Activity ->
Find every line below where the string "nanobody" shows up, and copy those lines.

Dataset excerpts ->

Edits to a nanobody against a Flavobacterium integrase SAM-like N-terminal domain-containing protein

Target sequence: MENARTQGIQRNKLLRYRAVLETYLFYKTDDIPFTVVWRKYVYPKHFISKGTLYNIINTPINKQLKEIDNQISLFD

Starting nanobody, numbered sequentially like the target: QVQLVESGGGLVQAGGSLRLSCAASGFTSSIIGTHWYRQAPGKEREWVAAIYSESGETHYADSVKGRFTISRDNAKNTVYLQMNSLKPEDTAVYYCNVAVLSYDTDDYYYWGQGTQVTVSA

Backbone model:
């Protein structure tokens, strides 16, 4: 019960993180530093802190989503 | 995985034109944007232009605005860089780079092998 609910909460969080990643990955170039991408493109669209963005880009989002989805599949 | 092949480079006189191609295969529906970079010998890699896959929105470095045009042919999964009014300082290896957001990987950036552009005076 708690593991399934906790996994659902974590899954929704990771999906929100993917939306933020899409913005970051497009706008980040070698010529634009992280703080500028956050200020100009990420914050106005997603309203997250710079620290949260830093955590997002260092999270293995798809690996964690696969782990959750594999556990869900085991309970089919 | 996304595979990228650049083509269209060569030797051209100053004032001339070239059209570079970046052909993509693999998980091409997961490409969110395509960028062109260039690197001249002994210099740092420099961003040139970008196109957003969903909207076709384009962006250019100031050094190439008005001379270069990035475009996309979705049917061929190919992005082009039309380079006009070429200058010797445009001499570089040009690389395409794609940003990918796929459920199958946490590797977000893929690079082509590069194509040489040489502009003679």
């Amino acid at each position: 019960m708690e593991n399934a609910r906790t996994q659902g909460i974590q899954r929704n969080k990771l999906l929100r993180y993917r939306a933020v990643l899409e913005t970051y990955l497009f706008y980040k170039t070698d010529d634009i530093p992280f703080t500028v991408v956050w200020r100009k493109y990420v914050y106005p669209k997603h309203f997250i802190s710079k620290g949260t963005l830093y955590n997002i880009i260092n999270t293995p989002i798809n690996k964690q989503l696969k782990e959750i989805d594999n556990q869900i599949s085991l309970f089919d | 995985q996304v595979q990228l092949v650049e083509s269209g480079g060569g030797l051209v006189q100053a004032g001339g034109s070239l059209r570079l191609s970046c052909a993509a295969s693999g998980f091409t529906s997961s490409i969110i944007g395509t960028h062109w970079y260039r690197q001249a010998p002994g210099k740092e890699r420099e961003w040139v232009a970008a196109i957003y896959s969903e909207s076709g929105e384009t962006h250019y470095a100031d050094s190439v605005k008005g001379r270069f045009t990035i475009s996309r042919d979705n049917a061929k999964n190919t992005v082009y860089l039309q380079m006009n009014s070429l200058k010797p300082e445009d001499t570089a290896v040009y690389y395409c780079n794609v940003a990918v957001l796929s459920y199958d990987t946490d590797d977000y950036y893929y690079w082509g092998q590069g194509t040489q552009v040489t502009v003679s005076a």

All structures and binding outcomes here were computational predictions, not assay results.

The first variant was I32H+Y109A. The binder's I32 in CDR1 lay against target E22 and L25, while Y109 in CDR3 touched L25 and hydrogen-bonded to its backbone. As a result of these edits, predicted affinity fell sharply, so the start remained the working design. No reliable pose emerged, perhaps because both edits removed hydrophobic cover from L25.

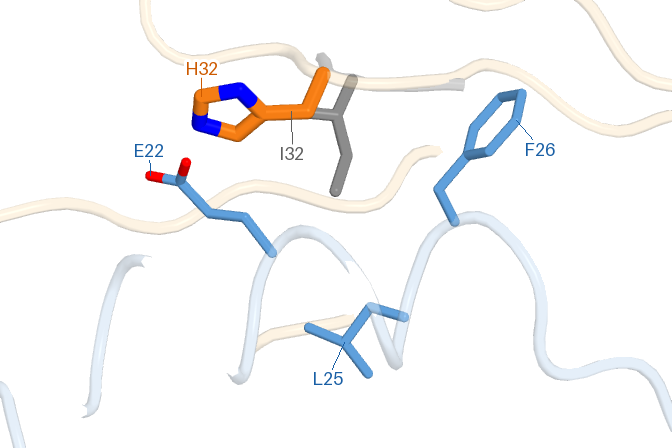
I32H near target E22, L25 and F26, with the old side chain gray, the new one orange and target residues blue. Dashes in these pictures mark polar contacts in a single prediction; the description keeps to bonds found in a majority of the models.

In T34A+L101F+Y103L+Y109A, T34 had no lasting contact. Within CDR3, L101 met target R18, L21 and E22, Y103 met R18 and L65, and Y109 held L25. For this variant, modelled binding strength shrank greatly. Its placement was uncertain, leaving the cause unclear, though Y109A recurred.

Answer box ->
Edits to a nanobody against a Flavobacterium integrase SAM-like N-terminal domain-containing protein
Starting nanobody, numbered sequentially like the target: QVQLVESGGGLVQAGGSLRLSCAASGFTSSIIGTHWYRQAPGKEREWVAAIYSESGETHYADSVKGRFTISRDNAKNTVYLQMNSLKPEDTAVYYCNVAVLSYDTDDYYYWGQGTQVTVSA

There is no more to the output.